# Graph of Equations

In the previous lesson, you learned about co-ordinate system. You know than a point is plotted on Cartesian plane with x-axis and y-axis.

A point has two values – $x$ and $y$. For example, $p(x, y) = p(3, 7)$ is a point.

## Graph of Linear Equations

Therefore, expressions involving two variable can also be plotted using the Cartesian plane known as Graph of an Equation.

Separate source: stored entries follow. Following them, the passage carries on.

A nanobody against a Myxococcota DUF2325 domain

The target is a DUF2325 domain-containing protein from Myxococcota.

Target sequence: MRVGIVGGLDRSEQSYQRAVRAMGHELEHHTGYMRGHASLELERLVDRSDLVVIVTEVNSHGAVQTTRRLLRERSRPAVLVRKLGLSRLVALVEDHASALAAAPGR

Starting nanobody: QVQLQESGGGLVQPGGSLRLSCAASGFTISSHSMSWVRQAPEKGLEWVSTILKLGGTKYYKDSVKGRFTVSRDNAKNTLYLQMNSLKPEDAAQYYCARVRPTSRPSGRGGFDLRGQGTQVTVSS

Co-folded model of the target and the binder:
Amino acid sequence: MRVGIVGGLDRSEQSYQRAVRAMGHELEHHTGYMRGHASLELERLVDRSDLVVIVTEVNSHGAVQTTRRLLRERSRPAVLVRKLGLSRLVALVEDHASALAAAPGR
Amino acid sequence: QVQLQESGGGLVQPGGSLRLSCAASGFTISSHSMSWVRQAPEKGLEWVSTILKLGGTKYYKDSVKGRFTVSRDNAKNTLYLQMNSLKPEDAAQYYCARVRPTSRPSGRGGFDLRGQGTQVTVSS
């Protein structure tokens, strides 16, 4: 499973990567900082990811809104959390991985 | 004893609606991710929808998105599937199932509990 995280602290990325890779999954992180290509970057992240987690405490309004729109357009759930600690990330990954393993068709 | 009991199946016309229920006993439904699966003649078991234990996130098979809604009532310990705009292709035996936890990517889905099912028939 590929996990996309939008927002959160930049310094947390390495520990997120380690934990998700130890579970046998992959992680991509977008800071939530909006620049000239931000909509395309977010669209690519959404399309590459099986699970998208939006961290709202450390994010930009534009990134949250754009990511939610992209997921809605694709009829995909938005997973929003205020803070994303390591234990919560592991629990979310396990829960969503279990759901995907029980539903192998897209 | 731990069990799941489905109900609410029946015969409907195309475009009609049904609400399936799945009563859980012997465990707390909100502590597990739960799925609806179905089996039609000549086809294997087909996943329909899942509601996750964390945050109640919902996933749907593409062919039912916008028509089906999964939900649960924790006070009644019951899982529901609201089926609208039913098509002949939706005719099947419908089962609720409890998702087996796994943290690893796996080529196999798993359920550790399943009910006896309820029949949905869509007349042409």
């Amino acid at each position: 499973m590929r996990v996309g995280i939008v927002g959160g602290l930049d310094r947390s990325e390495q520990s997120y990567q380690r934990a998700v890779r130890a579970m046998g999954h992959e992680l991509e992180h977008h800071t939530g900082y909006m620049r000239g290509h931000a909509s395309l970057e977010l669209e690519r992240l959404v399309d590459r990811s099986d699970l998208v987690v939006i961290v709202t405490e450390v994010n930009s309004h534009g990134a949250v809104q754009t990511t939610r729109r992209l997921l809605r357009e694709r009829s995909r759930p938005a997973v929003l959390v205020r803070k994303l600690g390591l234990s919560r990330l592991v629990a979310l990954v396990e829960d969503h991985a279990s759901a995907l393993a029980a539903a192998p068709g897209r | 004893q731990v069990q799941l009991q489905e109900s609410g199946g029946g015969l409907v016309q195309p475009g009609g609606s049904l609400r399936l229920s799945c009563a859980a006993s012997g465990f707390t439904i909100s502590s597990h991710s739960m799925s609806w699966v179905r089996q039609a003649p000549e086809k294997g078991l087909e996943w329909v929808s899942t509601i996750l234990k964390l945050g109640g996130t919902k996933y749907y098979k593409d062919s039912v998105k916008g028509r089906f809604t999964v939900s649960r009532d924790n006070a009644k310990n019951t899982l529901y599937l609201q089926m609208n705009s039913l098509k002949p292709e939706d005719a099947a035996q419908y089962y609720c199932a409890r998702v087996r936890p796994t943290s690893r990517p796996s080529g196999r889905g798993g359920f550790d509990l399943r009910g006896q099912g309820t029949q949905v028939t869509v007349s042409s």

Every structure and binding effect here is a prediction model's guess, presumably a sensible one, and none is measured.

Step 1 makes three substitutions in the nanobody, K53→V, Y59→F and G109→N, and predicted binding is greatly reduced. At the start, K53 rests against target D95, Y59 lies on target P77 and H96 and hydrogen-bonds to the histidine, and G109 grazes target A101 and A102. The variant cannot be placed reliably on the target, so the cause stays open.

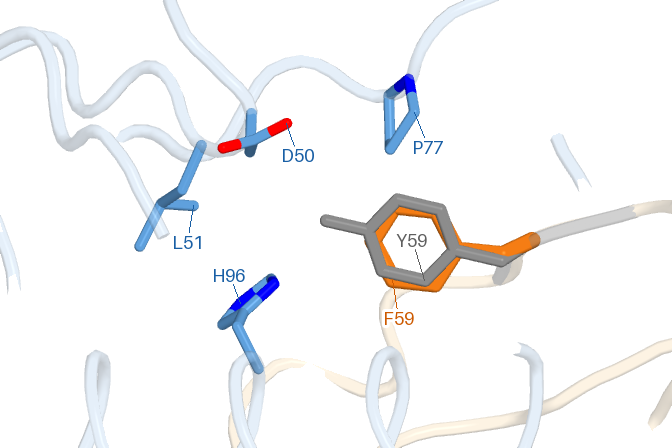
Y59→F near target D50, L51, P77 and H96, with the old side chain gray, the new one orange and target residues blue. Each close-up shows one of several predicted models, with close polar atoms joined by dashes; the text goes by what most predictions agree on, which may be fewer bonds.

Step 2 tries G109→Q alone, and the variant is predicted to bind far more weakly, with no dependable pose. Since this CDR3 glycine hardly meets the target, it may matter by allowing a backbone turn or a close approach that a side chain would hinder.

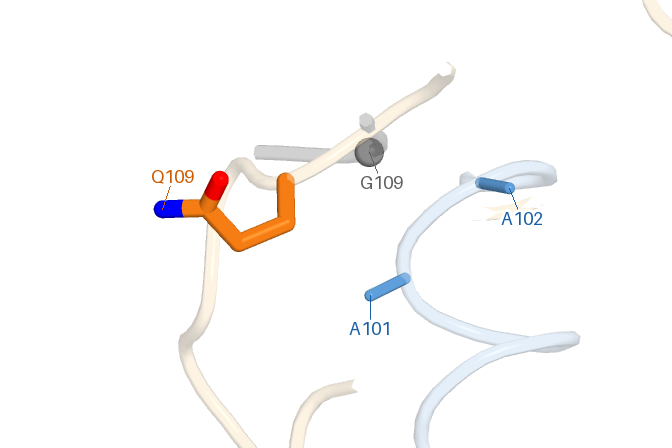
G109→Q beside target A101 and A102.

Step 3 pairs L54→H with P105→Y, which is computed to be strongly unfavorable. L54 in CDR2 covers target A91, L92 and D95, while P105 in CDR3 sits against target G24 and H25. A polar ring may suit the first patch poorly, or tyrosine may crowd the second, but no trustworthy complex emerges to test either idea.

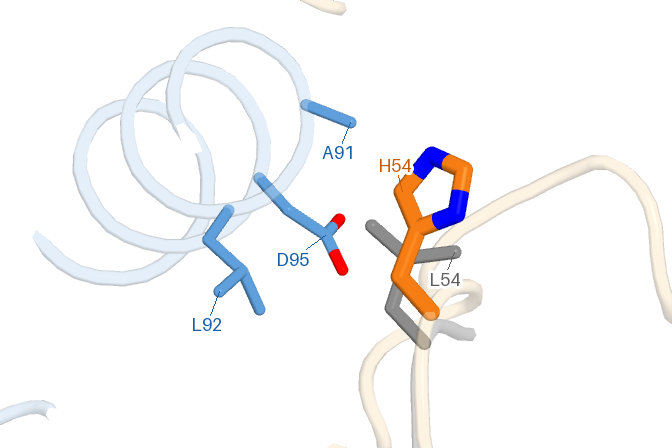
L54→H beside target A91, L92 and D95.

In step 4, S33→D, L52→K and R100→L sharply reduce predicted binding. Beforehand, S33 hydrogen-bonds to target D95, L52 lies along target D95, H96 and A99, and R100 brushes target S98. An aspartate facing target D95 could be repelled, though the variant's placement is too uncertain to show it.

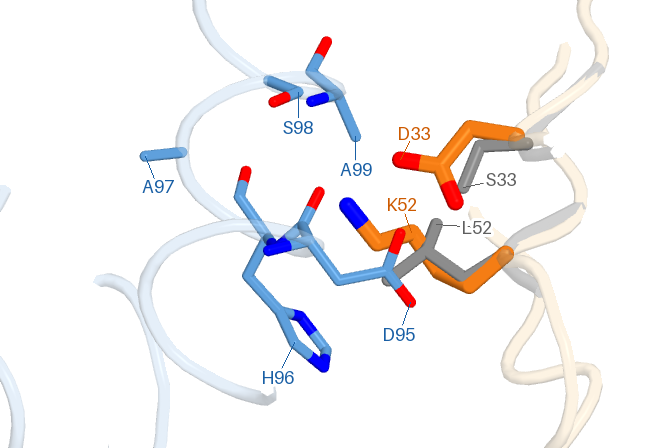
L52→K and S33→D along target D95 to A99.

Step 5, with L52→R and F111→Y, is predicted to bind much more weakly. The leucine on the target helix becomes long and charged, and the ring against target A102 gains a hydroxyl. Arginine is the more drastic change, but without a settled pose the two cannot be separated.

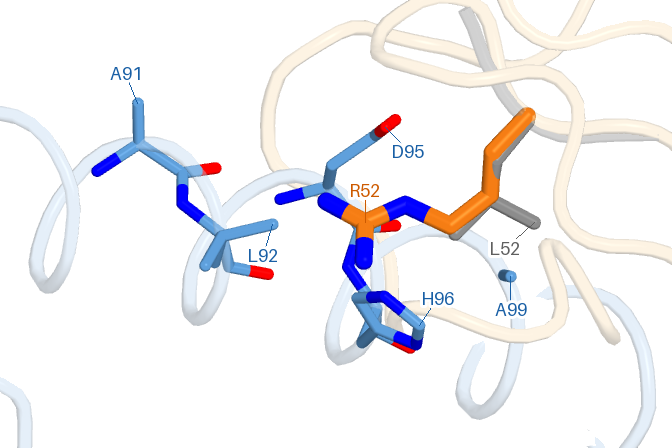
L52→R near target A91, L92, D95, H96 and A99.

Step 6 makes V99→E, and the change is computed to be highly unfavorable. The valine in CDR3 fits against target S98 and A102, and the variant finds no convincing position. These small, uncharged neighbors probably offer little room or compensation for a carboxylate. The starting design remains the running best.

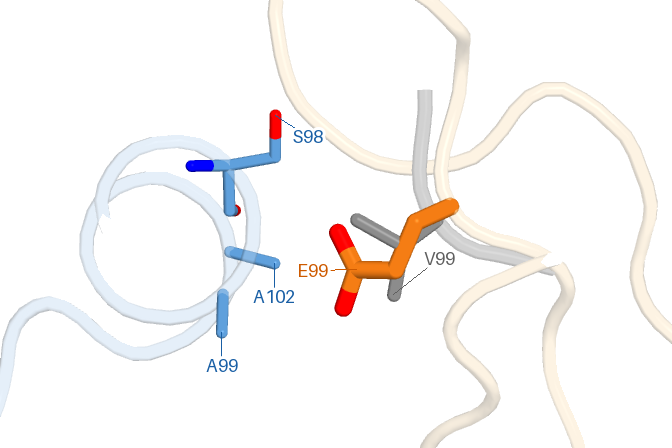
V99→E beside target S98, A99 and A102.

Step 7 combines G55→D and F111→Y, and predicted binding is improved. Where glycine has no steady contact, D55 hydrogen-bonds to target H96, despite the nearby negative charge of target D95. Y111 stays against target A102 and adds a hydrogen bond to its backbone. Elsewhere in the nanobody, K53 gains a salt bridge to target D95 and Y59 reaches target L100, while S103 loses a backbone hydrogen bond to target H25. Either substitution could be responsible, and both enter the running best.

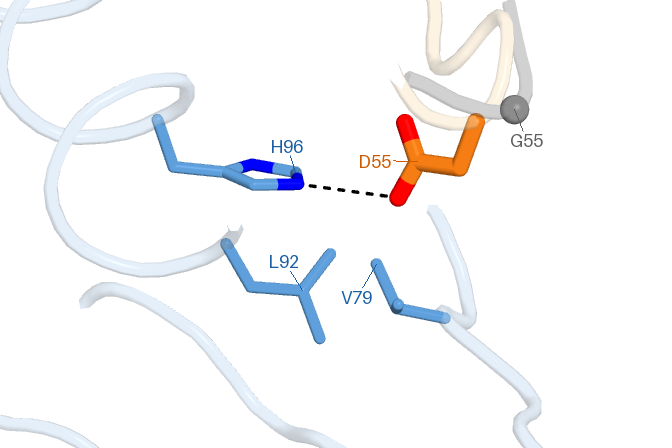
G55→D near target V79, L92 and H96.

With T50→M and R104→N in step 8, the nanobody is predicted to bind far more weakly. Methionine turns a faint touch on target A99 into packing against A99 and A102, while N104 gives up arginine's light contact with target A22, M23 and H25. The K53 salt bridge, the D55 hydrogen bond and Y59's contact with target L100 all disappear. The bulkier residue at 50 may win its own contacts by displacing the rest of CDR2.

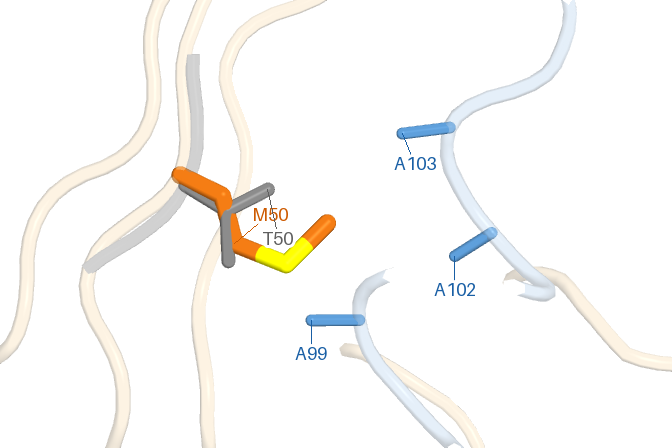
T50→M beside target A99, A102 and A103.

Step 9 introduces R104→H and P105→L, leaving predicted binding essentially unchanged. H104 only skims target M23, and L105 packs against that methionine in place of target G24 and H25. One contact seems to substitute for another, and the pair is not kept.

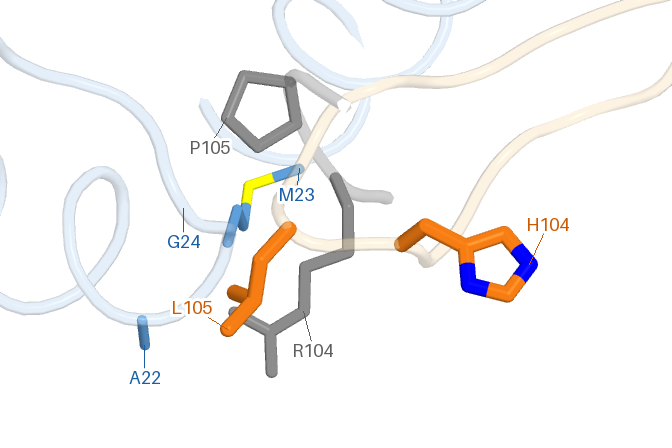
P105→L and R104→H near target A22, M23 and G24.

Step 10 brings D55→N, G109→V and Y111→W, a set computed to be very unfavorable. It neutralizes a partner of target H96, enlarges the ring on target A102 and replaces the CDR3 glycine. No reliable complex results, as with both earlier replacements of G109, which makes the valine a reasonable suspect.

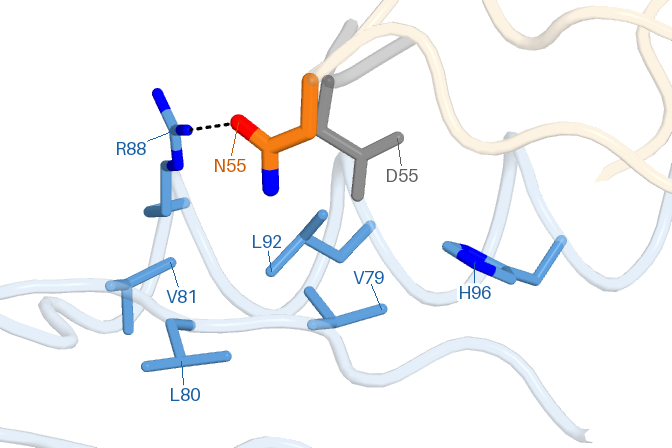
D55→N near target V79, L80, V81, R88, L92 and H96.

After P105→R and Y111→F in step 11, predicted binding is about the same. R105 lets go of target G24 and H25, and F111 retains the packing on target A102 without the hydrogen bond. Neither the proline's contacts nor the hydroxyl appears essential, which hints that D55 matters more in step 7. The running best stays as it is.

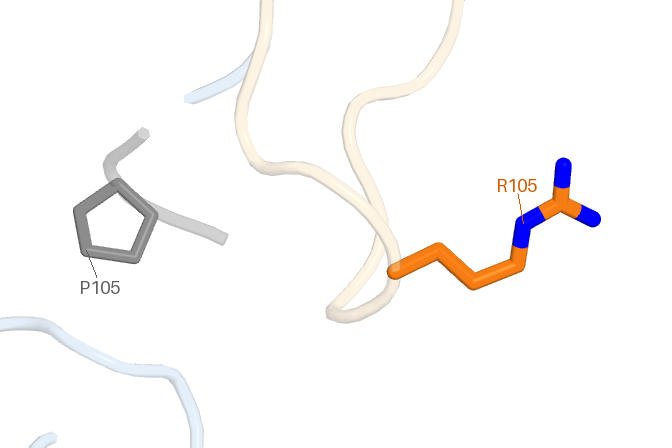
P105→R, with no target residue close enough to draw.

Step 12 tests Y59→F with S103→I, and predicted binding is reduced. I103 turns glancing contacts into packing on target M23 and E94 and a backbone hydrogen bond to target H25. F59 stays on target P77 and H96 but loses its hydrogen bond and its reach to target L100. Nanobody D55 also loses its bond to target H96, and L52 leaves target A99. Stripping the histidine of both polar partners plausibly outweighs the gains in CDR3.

So, all points that satisfy the equation will give the graph of the equation.

Example:

Plot graph of equation for $y = x + 2$

Solution:

Given equation $y = x + 2$

You can plot the graph using co-ordinate system, but before that find all x and y values that counts as a point.

x-value y-value point
-1 1 (-1, 1)
0 2 (0, 2)
1 3 (1, 3)
2 4 (2, 4)
3 5 (3, 5)
4 6 (4, 6)
5 7 (5, 7)

Now, using these points you can plot the graph of the equation.

## Non-Linear Equations

Not all equations are straight line, some equations are non-linear and give a curve for graph.Consider the following example.

Example 2:

Plot the graph of equation for $y = x^2$.

Solution 2:

Given than $y = x^2$.

First, you must create a table of values that represent points on the graph.

x-value y-value point
-2 4 (-2, 4)
-1 1 (-1, 1)
0 0 (0, 0)
1 1 (1, 1)
2 4 (2, 4)

You need to plot a graph using these points and each point has x and y values.

Points to Remember:

This is something that you can try on your own.

1. Linear equation $y = mx + b$ has graph of line.
2. Quadratic equation $y = ax^2 + bx + c$ is graph of parabola.